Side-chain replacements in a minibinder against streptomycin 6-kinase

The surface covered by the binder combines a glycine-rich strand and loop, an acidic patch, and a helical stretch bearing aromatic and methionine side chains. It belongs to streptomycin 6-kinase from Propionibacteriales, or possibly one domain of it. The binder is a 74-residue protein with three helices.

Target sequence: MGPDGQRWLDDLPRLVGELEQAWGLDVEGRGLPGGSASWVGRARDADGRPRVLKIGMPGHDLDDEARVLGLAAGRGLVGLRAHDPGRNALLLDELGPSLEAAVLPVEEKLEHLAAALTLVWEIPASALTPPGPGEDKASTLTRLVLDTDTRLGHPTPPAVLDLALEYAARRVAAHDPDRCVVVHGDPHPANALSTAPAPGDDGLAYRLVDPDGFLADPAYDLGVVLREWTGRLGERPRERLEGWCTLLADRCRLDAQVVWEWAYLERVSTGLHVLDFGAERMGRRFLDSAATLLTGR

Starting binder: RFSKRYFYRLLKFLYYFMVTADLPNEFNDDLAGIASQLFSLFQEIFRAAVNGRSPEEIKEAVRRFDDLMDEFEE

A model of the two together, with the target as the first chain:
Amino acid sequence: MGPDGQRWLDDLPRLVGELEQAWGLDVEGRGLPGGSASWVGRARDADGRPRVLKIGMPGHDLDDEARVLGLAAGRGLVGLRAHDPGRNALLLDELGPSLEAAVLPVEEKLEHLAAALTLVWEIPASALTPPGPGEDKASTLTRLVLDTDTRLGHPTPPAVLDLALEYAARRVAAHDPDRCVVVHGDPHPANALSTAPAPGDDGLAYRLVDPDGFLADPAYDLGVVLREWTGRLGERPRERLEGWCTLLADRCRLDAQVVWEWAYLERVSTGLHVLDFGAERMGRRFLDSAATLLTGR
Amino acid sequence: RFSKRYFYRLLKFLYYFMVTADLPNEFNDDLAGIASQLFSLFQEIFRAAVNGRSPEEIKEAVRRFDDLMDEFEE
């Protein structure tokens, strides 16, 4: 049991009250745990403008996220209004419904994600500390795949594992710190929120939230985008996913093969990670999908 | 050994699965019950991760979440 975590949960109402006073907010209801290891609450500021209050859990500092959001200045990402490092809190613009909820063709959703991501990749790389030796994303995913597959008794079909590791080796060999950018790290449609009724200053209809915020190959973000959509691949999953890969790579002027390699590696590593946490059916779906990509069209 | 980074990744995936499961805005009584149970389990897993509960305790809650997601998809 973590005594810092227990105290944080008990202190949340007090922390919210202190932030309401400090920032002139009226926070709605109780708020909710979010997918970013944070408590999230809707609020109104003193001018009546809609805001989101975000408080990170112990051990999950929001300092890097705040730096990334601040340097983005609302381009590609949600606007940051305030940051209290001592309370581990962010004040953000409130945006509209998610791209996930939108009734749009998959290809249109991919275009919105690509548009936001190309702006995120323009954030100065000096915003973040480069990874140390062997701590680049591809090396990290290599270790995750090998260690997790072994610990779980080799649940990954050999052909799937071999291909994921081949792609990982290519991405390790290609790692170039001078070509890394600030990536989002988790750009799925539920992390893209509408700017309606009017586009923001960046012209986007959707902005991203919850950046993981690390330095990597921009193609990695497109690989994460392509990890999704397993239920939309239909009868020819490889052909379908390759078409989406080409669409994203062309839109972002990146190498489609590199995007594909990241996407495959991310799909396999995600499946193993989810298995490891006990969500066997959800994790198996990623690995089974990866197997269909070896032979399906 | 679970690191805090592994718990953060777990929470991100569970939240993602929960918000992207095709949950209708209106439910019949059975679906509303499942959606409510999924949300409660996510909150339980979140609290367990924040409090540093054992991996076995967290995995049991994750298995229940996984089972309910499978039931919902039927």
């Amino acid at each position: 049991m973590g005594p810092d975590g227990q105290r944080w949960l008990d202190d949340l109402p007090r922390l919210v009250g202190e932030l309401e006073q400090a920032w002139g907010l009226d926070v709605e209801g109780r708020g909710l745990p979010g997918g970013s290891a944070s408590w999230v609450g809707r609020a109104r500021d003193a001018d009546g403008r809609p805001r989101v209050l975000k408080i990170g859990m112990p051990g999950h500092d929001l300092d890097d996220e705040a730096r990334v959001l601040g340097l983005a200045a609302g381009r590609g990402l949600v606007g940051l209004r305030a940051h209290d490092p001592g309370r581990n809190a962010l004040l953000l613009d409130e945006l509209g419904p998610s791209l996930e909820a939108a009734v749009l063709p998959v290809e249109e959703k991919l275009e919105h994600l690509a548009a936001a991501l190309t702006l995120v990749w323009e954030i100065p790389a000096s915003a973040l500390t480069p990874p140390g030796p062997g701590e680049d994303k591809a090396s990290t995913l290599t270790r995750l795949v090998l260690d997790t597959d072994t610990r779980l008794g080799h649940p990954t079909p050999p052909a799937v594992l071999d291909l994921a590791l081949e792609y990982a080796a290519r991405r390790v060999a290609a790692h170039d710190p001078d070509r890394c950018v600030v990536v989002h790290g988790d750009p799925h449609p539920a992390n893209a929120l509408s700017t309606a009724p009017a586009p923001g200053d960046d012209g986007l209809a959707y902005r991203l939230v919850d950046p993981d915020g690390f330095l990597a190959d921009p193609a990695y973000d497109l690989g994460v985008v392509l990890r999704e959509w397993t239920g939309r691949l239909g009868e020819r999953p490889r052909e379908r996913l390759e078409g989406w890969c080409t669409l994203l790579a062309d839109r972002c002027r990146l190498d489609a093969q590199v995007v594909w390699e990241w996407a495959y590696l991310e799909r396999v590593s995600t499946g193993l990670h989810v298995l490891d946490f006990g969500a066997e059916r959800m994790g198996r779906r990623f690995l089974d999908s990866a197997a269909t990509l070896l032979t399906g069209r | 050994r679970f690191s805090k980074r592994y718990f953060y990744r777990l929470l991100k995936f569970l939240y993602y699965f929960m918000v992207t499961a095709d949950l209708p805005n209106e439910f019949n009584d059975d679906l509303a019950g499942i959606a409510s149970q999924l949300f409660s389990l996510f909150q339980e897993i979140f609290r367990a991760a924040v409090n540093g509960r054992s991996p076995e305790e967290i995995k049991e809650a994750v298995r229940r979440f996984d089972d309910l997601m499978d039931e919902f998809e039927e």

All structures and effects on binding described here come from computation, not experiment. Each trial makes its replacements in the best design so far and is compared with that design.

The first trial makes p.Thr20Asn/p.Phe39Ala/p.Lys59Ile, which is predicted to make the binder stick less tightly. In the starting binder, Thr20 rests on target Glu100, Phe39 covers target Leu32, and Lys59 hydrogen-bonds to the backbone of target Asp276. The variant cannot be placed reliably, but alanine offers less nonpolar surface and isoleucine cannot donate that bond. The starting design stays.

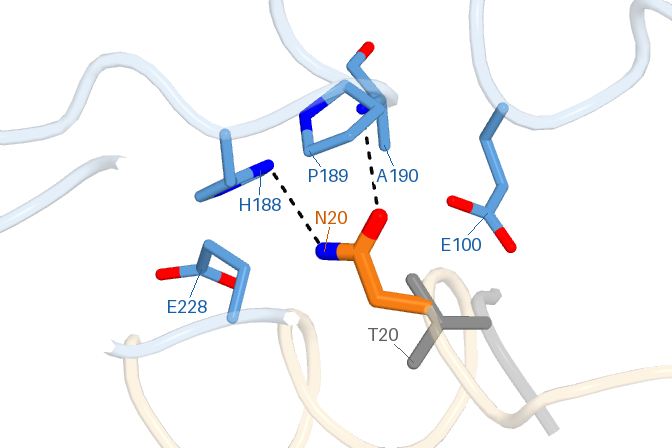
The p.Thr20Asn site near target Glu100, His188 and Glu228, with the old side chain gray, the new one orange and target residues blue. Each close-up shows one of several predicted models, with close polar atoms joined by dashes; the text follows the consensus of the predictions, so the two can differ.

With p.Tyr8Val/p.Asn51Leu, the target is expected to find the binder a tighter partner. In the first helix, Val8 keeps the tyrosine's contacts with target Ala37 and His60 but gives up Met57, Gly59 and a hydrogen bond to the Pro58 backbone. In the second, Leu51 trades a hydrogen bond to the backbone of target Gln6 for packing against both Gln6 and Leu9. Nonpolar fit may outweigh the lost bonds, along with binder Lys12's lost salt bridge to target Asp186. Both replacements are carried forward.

________________

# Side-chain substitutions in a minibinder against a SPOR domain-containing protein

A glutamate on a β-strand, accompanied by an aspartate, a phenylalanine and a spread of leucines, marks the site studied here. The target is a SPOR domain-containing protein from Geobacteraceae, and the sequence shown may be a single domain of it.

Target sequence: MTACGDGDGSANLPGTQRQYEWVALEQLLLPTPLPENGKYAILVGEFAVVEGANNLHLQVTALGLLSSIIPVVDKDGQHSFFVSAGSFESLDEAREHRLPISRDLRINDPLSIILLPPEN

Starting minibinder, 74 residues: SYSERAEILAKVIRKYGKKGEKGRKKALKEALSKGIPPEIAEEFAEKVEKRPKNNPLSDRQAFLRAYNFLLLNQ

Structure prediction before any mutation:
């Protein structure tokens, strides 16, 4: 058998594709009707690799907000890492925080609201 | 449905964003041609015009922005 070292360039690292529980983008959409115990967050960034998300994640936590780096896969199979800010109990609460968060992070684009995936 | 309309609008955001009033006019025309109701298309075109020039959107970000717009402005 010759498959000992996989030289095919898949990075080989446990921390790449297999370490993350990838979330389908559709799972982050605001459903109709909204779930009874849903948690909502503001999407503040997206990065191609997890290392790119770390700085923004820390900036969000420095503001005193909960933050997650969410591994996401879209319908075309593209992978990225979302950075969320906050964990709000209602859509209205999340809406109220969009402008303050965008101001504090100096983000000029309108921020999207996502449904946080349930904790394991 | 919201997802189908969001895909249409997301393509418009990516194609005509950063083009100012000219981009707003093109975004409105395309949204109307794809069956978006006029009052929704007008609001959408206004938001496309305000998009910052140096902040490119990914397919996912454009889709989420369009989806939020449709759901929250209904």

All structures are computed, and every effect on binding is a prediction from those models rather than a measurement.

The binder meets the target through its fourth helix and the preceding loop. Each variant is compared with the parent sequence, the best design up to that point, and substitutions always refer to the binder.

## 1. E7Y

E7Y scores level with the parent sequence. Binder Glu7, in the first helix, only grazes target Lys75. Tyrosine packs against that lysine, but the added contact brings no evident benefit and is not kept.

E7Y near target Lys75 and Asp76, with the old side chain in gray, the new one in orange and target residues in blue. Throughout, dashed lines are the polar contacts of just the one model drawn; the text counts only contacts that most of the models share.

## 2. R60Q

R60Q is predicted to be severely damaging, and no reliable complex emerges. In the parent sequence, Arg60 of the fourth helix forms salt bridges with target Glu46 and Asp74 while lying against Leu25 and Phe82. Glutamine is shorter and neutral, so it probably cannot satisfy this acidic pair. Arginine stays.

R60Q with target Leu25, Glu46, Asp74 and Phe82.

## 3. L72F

________________

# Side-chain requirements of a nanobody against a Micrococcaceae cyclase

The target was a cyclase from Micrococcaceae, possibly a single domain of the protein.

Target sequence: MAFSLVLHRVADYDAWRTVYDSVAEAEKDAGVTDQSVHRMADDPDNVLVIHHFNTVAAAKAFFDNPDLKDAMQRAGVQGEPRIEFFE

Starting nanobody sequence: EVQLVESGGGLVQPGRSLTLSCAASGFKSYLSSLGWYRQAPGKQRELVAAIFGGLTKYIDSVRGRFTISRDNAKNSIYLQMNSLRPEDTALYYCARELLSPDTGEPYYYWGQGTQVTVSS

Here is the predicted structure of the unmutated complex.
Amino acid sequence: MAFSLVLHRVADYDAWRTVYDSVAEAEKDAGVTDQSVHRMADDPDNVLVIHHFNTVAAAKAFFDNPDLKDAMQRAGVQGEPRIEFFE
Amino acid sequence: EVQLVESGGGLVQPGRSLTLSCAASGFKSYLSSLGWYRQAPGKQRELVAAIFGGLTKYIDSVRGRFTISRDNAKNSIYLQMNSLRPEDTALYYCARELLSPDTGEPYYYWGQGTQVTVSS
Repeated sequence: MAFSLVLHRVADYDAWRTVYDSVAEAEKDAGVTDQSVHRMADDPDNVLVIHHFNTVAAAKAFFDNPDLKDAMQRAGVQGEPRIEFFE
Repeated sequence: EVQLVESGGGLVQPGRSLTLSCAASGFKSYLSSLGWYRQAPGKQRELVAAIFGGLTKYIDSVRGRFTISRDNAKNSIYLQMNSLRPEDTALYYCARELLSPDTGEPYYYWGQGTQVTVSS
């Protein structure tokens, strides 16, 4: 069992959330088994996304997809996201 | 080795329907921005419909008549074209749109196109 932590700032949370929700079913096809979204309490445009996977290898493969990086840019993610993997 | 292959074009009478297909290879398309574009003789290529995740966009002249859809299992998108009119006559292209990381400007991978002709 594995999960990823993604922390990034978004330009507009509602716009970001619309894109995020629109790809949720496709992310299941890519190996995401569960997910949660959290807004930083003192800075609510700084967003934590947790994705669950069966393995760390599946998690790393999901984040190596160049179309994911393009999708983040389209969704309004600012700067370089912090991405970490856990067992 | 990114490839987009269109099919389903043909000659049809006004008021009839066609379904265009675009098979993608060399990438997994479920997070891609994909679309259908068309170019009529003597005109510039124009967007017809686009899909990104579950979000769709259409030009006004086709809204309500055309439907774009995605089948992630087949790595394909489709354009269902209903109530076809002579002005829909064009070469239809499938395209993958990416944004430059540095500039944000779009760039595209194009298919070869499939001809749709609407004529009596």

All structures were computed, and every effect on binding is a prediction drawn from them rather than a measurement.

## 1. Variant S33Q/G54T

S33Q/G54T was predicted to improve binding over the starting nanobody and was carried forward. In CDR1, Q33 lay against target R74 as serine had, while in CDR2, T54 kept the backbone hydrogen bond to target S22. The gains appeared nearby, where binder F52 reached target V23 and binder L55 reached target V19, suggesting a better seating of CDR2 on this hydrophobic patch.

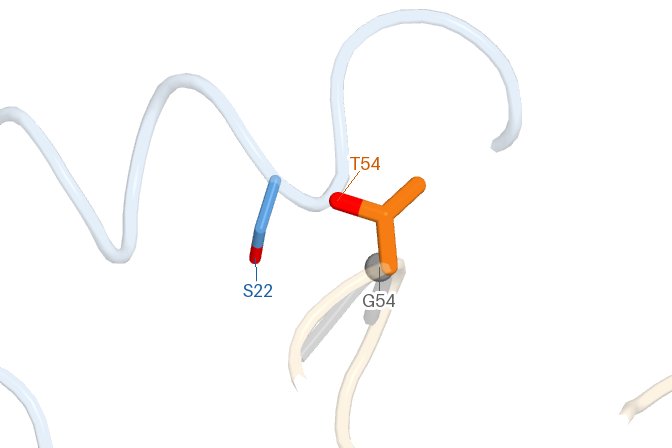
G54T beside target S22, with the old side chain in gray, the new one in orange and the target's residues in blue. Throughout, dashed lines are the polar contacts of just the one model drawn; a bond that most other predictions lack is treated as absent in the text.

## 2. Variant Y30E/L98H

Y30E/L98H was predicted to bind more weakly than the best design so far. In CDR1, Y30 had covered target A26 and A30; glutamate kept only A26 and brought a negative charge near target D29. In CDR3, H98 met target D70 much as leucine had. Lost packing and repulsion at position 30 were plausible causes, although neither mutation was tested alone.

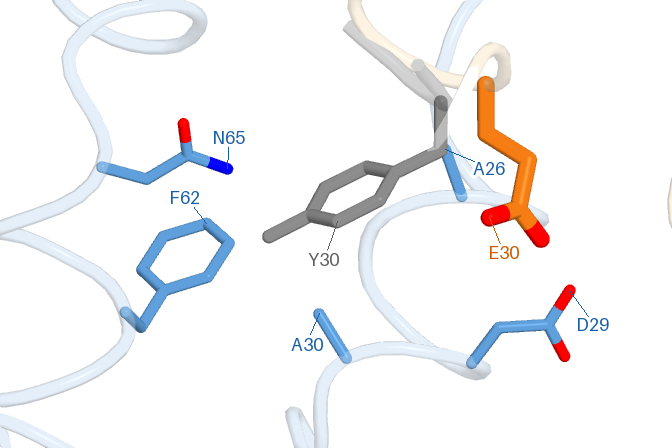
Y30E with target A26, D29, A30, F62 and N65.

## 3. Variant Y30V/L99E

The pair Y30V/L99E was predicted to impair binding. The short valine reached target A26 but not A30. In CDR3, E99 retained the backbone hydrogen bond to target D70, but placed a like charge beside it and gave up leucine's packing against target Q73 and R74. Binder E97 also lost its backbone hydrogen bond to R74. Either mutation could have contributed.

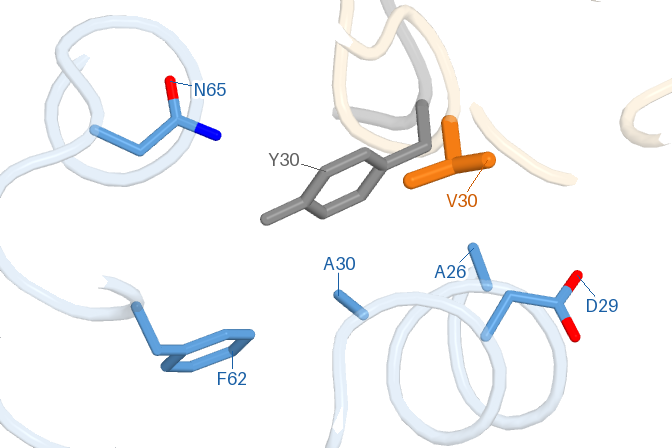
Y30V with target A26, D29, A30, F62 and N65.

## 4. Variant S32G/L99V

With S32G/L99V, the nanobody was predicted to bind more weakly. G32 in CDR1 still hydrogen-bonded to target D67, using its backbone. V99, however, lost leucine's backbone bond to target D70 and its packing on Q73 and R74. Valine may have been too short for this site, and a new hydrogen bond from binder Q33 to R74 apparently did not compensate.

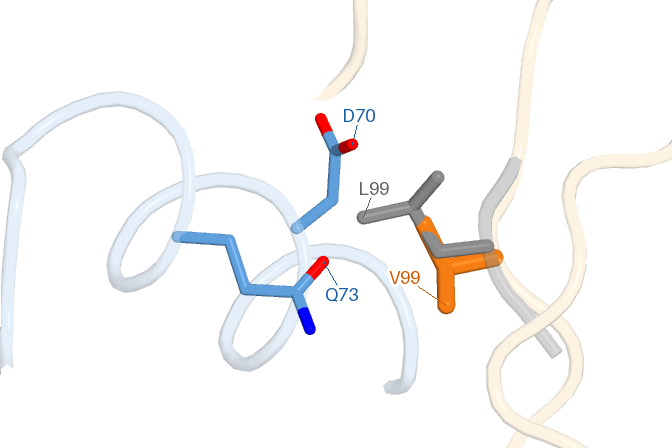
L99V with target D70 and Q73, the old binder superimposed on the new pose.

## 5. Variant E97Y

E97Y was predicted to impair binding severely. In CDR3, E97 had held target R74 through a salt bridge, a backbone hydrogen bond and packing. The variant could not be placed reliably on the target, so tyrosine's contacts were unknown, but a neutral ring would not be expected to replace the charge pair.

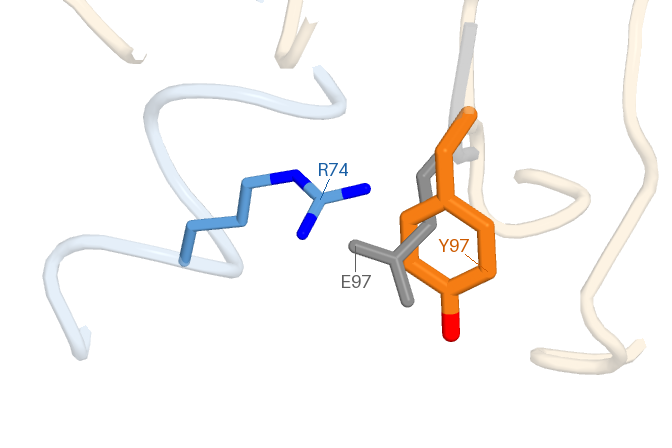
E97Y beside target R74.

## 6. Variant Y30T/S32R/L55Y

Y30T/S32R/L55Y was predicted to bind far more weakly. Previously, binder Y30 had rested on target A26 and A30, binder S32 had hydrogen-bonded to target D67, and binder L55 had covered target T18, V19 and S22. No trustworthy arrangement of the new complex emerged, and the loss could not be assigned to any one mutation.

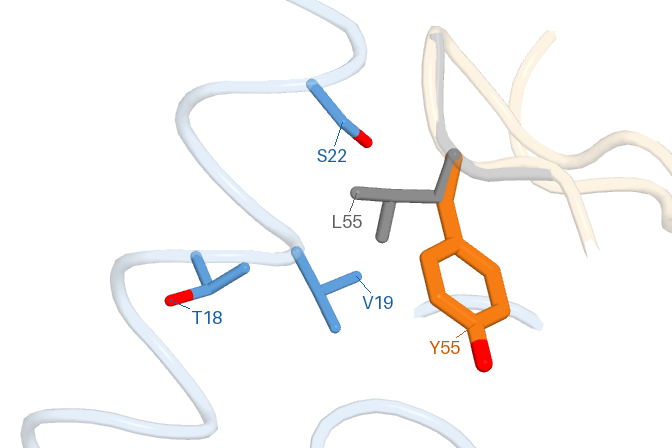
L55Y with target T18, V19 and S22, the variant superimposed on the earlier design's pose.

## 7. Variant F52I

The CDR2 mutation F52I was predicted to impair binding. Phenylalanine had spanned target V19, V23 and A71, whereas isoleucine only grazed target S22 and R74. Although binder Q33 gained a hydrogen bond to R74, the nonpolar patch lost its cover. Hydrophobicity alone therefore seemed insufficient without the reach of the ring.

________________

Work to be completed
Identify every line above that includes the word "RFSKRYFYRLLKFLYYFMVTADLPNEFNDDLAGIASQLFSLFQEIFRAAVNGRSPEEIKEAVRRFDDLMDEFEE", and show those lines.

Result
Starting binder: RFSKRYFYRLLKFLYYFMVTADLPNEFNDDLAGIASQLFSLFQEIFRAAVNGRSPEEIKEAVRRFDDLMDEFEE
Amino acid sequence: RFSKRYFYRLLKFLYYFMVTADLPNEFNDDLAGIASQLFSLFQEIFRAAVNGRSPEEIKEAVRRFDDLMDEFEE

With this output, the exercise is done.